Task to complete
Go through the listing below and output exactly the line with "The binder's K70, in", the line with "Arginine makes the", and each line between; omit the rest.

Supplied records
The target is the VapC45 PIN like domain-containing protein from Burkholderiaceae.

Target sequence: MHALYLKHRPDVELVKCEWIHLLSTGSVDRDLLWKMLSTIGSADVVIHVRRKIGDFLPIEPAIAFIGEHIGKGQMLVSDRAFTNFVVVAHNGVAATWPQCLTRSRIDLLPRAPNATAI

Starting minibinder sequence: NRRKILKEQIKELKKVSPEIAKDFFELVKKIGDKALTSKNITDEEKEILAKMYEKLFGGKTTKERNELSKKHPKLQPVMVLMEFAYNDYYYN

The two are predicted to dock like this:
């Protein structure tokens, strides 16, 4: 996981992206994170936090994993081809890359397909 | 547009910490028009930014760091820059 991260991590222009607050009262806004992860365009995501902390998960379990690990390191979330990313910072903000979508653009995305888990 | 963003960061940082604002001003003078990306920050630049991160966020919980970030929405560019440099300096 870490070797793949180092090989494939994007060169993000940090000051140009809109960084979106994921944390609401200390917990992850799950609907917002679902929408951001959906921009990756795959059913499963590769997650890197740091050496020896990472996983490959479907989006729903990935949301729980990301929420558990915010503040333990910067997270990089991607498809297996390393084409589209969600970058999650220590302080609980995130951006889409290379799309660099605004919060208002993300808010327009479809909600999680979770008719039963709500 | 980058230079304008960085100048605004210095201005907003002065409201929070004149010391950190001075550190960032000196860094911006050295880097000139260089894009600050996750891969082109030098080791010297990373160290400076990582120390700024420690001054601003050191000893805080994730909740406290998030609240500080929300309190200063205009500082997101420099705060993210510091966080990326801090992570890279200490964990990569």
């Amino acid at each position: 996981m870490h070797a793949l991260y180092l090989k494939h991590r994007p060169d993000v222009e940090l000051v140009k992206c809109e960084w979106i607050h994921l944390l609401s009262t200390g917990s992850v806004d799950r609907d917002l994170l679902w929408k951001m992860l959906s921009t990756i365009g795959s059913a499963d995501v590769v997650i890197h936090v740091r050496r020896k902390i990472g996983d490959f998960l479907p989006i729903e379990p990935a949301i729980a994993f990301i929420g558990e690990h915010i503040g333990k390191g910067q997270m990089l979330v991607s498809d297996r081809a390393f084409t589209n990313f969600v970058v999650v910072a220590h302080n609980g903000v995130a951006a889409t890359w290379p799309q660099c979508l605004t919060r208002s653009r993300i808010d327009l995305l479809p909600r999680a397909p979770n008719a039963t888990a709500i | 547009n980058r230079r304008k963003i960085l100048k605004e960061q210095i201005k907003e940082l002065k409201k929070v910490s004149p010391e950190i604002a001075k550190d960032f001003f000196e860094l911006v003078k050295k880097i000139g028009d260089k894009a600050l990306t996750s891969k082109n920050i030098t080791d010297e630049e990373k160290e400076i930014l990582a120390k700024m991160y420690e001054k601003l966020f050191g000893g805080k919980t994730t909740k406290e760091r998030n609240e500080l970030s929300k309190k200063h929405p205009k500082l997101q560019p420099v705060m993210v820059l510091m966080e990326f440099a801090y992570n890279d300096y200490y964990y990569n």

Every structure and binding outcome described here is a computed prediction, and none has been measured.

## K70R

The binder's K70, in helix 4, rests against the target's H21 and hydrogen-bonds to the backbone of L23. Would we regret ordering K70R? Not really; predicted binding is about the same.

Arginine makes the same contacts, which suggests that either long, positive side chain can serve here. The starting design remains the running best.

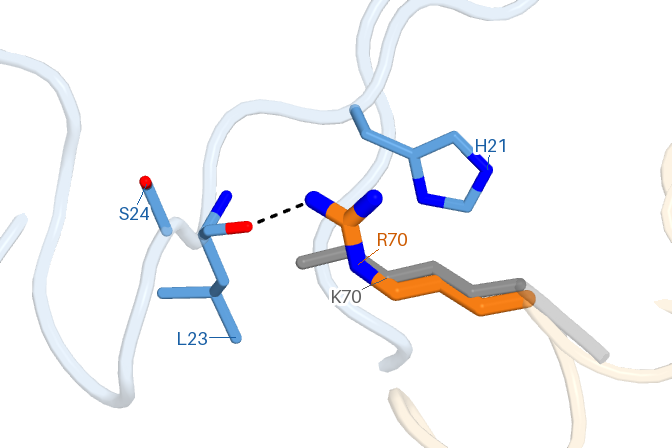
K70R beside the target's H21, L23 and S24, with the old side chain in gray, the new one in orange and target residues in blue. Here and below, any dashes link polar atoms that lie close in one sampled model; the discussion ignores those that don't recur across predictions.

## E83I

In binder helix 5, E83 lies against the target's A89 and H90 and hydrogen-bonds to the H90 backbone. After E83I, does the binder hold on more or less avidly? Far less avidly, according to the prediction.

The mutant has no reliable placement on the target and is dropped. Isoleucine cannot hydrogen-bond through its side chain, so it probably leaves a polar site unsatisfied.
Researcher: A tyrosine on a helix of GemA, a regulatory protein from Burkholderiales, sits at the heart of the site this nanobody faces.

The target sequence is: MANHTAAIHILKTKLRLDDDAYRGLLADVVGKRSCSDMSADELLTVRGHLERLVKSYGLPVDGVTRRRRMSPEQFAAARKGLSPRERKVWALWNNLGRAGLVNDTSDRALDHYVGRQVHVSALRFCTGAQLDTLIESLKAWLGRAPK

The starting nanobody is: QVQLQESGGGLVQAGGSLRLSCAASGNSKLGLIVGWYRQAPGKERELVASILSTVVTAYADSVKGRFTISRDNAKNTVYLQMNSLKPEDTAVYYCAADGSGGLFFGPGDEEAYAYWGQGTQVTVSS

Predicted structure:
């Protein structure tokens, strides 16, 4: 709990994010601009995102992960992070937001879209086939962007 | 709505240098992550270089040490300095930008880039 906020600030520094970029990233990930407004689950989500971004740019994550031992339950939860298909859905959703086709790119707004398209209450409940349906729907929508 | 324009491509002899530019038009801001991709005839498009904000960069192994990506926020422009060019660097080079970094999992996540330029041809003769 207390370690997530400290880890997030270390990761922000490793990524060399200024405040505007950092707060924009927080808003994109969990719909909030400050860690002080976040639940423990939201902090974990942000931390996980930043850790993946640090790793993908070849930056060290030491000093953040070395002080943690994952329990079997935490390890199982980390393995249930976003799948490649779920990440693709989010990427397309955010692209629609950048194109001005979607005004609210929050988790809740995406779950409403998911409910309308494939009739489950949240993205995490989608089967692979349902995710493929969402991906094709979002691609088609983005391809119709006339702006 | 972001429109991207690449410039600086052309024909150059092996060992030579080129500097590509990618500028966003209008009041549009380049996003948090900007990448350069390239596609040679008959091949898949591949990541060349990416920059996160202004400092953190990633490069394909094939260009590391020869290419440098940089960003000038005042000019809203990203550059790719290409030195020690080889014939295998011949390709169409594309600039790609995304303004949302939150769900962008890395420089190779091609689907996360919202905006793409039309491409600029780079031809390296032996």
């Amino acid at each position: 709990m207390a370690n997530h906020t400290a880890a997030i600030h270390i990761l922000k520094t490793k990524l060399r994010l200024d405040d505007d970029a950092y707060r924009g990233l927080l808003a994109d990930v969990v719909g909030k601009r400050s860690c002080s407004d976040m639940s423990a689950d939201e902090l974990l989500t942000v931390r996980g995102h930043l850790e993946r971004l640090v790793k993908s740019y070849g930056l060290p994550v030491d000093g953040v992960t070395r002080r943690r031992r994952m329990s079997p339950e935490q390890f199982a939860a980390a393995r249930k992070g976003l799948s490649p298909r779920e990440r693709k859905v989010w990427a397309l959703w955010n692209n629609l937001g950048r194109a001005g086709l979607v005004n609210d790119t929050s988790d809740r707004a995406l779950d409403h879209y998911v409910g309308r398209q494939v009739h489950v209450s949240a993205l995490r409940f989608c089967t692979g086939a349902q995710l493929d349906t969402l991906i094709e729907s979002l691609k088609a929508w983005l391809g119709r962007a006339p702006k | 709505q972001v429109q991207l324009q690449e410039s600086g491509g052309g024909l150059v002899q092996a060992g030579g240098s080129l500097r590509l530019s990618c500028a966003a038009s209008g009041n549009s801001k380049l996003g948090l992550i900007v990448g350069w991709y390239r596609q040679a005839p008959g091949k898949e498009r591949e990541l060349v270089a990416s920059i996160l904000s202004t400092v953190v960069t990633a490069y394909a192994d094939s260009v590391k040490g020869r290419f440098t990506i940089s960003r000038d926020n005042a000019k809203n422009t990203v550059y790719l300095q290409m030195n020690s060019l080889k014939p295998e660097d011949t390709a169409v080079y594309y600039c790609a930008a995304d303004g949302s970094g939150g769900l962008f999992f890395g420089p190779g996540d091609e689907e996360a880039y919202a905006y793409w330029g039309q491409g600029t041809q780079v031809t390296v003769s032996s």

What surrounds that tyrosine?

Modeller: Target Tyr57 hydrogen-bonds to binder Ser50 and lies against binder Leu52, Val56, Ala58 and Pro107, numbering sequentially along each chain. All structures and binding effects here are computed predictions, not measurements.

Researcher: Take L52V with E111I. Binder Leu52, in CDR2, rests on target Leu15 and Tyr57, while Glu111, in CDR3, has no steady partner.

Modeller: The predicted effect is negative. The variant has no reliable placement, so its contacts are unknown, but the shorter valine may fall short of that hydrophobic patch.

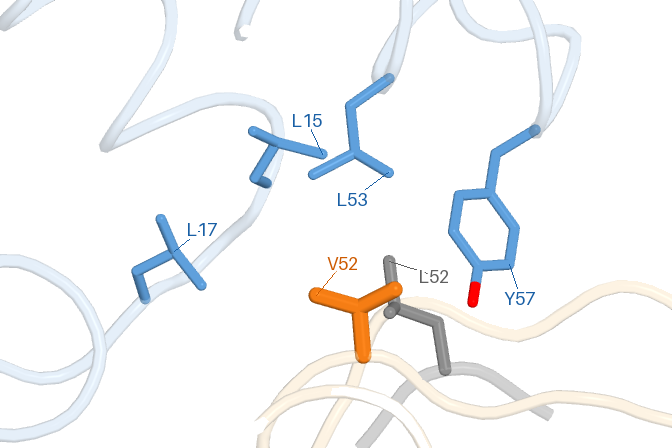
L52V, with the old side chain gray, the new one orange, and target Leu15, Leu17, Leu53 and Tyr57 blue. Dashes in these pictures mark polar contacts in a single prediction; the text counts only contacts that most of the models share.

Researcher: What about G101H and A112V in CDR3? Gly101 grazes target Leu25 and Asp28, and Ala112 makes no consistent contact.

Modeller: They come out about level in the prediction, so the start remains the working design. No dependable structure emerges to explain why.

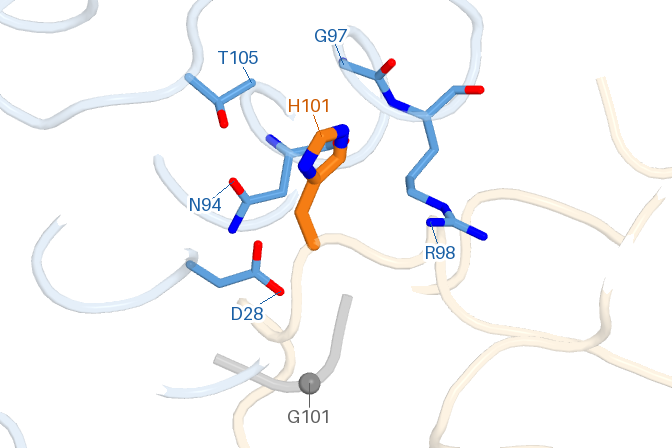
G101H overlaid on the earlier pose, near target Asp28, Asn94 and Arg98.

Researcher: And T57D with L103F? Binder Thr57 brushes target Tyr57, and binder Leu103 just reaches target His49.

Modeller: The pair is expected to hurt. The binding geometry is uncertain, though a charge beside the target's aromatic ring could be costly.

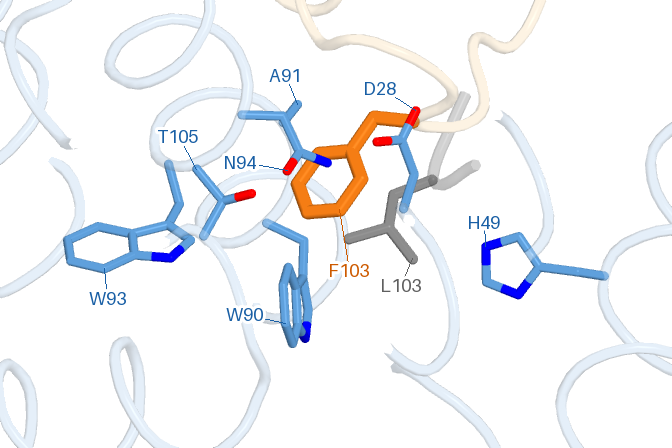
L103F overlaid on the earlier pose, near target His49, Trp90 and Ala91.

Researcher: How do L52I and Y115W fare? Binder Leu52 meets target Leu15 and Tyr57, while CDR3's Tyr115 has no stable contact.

==

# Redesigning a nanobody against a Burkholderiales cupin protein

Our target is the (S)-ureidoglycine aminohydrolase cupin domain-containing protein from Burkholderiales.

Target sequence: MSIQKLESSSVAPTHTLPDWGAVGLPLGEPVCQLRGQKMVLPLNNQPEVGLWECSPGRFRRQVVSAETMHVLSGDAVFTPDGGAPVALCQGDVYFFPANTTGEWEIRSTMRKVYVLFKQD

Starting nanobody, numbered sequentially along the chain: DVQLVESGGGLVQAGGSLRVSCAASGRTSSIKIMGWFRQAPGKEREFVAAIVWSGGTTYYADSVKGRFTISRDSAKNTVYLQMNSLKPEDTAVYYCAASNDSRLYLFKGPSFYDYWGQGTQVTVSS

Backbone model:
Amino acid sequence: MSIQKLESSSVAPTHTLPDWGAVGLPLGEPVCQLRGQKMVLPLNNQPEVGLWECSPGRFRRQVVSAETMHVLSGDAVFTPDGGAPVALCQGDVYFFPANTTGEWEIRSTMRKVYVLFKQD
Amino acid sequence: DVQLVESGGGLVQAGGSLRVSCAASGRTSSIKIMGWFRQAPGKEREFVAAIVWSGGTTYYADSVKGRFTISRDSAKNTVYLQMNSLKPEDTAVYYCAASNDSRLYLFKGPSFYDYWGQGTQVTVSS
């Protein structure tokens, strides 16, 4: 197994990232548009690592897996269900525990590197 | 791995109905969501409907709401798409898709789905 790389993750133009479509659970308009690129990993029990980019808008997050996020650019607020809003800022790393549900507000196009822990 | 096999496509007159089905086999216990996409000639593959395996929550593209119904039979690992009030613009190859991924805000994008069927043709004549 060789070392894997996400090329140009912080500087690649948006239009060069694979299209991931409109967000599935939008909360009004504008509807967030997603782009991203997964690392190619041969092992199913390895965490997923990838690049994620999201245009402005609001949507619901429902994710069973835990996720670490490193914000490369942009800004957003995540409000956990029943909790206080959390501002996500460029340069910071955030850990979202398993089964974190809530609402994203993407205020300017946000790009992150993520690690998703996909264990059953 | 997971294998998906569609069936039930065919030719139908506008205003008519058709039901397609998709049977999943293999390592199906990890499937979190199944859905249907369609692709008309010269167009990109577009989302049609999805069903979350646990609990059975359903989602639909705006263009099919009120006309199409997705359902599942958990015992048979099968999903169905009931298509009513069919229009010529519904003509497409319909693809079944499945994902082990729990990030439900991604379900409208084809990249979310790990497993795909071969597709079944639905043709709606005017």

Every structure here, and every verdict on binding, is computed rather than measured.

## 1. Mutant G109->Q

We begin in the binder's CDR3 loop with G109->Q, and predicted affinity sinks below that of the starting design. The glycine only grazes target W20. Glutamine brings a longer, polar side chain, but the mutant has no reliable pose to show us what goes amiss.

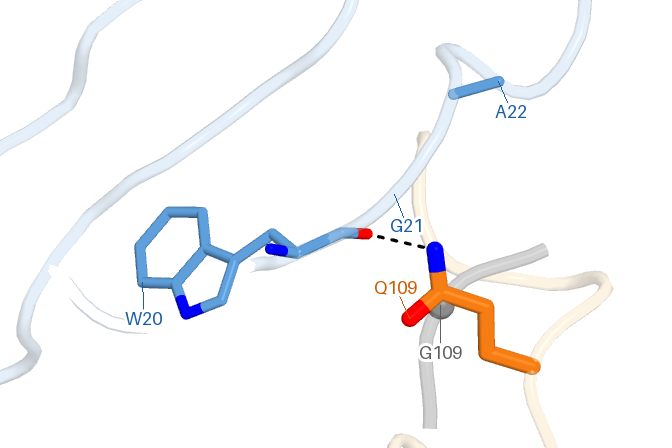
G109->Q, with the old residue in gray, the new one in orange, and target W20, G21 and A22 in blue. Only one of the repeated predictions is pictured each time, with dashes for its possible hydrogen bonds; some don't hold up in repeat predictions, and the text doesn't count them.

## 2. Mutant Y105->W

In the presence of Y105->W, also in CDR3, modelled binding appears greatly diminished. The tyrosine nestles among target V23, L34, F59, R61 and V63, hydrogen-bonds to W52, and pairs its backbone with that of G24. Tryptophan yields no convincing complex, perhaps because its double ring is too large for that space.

Output
The binder's K70, in helix 4, rests against the target's H21 and hydrogen-bonds to the backbone of L23. Would we regret ordering K70R? Not really; predicted binding is about the same.

Arginine makes the same contacts, which suggests that either long, positive side chain can serve here. The starting design remains the running best.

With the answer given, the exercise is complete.